Before showing symptoms, these people had been in Paraguay, Bolivia or Brazil, where there are many more infected people. Aedes aegypti mosquitoes can be found in nearly all the northern and central provinces of Argentina, but only three out of a total of 172 patients acquired the infection from a local mosquito, the authorities said.
All three cases arose in the northeastern province of Formosa, which borders on Paraguay. "People travelling from a country where there is a major epidemic can unleash an outbreak here, or in other cities where they go," said Seijo, although he said the risk of contagion by mosquito bites in Buenos Aires was minimal.

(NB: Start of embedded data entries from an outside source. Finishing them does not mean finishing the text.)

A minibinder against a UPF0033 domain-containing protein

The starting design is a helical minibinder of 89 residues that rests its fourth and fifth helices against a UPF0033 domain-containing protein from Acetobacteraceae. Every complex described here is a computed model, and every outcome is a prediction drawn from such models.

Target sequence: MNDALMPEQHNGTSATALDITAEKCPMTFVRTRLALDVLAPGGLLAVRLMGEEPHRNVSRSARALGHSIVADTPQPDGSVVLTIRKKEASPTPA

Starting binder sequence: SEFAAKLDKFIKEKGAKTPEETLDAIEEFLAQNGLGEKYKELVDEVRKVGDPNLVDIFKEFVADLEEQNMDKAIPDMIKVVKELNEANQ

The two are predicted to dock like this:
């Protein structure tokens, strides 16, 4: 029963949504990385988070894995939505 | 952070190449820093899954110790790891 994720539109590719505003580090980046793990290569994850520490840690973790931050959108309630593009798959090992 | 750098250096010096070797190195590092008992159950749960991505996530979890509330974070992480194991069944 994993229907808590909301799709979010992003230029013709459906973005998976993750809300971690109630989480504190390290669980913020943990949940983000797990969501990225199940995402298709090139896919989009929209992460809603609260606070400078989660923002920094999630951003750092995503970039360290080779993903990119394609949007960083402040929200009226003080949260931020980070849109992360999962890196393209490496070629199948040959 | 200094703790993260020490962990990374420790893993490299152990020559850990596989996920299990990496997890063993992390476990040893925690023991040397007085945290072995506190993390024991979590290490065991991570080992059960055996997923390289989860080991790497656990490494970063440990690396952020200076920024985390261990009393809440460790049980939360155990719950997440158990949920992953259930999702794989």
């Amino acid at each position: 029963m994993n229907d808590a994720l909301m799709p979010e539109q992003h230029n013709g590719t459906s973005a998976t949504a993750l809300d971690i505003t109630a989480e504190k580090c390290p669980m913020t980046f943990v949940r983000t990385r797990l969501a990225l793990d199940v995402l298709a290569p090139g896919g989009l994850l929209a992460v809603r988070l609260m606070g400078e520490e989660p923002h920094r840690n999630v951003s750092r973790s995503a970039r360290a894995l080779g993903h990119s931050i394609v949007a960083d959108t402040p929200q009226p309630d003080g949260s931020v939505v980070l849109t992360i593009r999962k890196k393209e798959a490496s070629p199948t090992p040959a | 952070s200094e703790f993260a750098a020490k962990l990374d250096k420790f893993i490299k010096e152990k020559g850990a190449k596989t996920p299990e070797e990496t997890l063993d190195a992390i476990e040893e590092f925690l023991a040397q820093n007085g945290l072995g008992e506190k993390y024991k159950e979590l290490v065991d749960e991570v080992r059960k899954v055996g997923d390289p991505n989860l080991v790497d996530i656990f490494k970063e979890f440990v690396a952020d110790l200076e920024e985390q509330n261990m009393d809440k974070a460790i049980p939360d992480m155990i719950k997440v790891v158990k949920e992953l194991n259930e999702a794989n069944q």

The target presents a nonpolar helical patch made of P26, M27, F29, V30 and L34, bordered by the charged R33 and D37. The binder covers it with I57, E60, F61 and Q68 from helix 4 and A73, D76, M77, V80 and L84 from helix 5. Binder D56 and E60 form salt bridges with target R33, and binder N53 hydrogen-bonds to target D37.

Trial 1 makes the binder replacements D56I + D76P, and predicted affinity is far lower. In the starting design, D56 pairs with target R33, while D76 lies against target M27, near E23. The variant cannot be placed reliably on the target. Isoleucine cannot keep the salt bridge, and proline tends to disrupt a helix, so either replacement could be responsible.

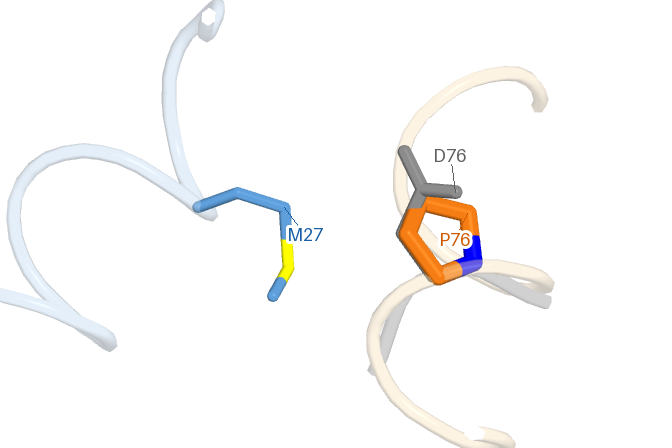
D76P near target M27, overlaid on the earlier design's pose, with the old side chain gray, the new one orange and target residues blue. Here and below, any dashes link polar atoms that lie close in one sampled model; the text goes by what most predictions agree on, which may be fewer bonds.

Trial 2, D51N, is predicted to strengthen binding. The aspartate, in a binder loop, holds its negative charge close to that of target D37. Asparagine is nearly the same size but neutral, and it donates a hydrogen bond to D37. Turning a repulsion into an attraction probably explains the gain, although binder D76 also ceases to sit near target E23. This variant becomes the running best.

In Uruguay, although Aedes aegypti mosquitoes have been found in six of its 19 departments, there had only been four dengue cases this year, all of whom had been infected abroad, director general of health at the Health Ministry, Jorge Basso, told IPS. He did not rule out a role for climate change in the spread of the disease.
However, on Sunday Uruguay's health authorities confirmed the country's first case of domestically caught dengue fever in a 30-year-old construction worker living in Salto, a city 500 kilometres from the capital, Montevideo. This is Uruguay's first domestic case of dengue fever in 90 years.
Uruguay has activated Phase One of its dengue control plan. The patient has been isolated in a clinic, houses and parks in Salto are being fumigated to kill the mosquitoes, renewed efforts are being made to get rid of breeding sites, and health personnel are on the look-out for other potentially infected persons in Salto and elsewhere in the country.
This leaves Canada as the only country in the Americas with no domestic dengue infections.
Mosquitoes, with their potential for transmitting diseases, are "extremely sensitive to climate change," Argentine Health Minister Ginés González García said in early March on a visit to the Paraguayan border. "Winds, temperature and rainfall patterns are decisive factors in their distribution and abundance."
Seijo emphasised that outbreaks of dengue fever tend to coincide with El Niño, a periodic climate phenomenon associated with fluctuations of atmospheric pressure and surface temperature in the Pacific Ocean, which has hit Bolivia particularly hard this year.
Since the 1970s, as global temperatures have risen as a consequence of climate change, the storms, torrential rains and other extreme phenomena associated with El Niño have become more frequent, intense and persistent, experts say.
There is a risk that climate change may enlarge the geographical distribution of diseases like dengue fever, malaria, leishmaniasis or Chagas' disease, and that the breeding season of the vectors that transmit them may be prolonged.
* With additional reporting from Franz Chávez (La Paz), Mario Osava (Río de Janeiro) and Raúl Pierri (Montevideo).